--- START ---

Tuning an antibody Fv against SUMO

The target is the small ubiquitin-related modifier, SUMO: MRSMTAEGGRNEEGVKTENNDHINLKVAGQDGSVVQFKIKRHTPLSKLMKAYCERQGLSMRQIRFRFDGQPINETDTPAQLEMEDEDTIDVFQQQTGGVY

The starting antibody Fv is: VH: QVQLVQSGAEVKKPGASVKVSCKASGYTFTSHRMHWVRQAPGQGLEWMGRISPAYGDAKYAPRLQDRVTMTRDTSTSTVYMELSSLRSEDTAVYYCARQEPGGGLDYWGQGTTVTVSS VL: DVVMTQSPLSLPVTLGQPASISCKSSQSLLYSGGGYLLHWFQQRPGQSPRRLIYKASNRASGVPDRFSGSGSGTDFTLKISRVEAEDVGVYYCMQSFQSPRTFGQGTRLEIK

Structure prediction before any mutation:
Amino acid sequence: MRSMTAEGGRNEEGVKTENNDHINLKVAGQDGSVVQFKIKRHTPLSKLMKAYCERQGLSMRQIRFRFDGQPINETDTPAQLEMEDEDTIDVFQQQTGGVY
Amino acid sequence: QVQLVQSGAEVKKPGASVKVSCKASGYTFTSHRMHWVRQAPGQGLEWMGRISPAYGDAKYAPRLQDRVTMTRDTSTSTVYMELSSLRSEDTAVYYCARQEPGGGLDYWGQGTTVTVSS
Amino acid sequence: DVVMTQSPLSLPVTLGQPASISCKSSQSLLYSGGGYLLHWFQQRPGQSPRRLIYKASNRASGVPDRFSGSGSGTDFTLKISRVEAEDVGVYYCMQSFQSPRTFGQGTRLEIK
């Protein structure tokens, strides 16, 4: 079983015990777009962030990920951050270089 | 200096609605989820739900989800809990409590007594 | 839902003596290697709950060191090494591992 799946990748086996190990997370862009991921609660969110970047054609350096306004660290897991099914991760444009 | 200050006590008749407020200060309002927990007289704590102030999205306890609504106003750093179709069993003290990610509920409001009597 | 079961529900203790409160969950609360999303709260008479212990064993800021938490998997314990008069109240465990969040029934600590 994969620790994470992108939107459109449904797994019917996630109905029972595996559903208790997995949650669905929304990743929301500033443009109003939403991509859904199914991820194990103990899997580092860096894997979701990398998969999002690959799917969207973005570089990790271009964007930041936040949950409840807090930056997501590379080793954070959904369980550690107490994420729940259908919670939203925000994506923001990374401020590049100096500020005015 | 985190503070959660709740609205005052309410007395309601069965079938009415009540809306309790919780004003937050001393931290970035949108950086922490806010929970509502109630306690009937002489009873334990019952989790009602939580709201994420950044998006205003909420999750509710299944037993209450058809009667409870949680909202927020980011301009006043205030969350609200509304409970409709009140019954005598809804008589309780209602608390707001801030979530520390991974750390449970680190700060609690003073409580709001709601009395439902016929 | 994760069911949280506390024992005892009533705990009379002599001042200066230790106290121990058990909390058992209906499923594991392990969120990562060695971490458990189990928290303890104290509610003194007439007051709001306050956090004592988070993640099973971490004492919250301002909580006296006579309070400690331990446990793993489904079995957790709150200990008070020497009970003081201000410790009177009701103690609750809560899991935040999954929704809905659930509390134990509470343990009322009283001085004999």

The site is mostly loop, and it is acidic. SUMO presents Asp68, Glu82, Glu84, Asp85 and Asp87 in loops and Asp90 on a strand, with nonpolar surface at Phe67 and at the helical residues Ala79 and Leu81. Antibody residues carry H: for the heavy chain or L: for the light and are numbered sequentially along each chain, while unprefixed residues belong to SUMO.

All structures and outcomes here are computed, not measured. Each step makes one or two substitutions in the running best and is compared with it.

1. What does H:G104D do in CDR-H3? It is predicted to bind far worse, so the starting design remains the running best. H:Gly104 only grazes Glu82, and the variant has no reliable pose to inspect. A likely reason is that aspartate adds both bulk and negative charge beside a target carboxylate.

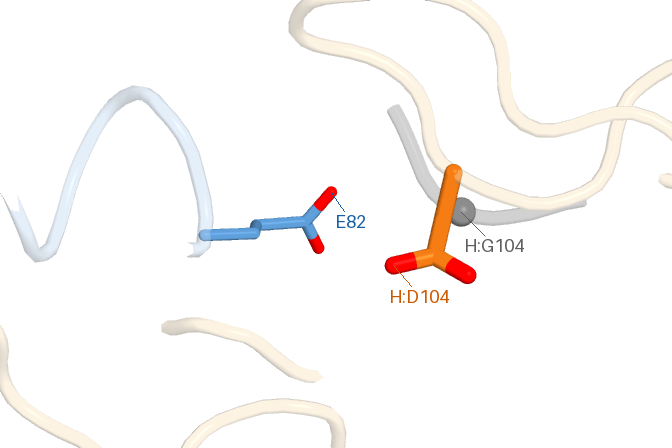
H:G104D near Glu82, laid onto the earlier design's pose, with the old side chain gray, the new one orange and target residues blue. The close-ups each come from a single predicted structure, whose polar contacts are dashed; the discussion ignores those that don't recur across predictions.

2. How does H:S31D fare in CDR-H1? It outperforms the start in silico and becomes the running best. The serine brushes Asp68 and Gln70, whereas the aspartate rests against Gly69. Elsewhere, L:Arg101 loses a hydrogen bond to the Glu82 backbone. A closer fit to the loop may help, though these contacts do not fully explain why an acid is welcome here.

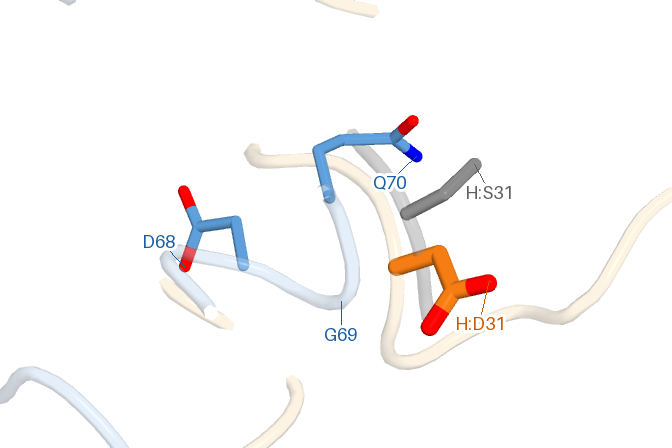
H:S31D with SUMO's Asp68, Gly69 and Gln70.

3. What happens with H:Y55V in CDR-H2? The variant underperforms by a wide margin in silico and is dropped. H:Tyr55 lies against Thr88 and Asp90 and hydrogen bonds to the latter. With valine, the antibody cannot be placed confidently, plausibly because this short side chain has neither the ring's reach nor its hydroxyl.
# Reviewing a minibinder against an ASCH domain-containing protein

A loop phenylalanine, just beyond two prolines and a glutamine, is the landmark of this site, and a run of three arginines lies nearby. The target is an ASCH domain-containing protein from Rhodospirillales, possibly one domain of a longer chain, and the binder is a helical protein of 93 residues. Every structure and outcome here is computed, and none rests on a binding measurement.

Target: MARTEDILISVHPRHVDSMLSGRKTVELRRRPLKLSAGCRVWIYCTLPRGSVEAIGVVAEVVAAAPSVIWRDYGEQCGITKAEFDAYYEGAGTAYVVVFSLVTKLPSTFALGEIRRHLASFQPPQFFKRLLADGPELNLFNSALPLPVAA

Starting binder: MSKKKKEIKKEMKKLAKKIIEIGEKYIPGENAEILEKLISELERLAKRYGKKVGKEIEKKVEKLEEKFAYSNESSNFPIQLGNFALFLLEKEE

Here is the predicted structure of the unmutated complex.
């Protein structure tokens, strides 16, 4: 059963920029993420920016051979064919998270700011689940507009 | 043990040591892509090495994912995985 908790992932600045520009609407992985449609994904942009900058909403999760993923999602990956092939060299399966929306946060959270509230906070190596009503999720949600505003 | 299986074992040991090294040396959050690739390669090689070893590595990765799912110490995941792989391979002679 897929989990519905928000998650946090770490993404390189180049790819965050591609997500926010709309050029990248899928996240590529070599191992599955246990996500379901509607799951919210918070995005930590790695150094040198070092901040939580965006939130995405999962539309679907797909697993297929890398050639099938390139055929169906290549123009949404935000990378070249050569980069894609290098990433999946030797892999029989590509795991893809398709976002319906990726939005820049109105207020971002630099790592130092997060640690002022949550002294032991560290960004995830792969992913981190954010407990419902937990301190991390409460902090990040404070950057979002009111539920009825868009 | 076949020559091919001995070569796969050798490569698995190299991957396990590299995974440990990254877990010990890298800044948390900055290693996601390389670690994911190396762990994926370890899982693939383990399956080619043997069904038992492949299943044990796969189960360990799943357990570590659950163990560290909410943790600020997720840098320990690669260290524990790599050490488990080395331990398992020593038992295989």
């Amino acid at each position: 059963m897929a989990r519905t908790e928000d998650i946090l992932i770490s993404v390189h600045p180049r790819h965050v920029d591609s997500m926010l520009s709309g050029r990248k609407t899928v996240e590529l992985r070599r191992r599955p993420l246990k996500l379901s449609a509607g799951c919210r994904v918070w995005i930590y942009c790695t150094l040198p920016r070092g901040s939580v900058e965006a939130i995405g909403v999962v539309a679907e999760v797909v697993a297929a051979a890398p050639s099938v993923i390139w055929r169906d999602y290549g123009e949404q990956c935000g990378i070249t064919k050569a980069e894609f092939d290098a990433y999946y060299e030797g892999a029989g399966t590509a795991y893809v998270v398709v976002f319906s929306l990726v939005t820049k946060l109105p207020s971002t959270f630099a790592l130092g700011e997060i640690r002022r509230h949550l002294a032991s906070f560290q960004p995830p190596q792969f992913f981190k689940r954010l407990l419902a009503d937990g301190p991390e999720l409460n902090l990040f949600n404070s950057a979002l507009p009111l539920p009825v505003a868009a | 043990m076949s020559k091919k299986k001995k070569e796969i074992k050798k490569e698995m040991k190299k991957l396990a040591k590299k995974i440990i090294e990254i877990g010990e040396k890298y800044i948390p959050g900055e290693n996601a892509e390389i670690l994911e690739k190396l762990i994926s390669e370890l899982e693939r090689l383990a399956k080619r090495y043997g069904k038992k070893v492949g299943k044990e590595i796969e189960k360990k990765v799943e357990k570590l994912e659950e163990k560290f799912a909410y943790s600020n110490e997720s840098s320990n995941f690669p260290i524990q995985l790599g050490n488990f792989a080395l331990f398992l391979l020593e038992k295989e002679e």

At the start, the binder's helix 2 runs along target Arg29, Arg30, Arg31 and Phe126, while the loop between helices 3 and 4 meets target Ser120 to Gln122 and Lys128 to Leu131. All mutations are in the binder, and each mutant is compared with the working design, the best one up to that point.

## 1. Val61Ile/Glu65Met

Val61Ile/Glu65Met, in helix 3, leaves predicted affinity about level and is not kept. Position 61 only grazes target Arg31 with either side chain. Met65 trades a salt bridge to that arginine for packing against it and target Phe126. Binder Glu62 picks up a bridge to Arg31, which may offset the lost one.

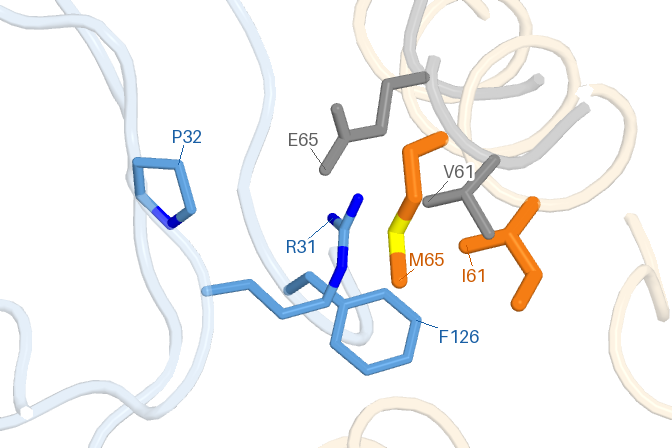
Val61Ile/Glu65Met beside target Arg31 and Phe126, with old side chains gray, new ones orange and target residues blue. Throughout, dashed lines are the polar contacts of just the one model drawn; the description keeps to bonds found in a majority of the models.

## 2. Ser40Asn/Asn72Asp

--- END ---

*What to work on*
When a line above includes the word "helix", please list that line.

*Output of the task*
At the start, the binder's helix 2 runs along target Arg29, Arg30, Arg31 and Phe126, while the loop between helices 3 and 4 meets target Ser120 to Gln122 and Lys128 to Leu131. All mutations are in the binder, and each mutant is compared with the working design, the best one up to that point.
Val61Ile/Glu65Met, in helix 3, leaves predicted affinity about level and is not kept. Position 61 only grazes target Arg31 with either side chain. Met65 trades a salt bridge to that arginine for packing against it and target Phe126. Binder Glu62 picks up a bridge to Arg31, which may offset the lost one.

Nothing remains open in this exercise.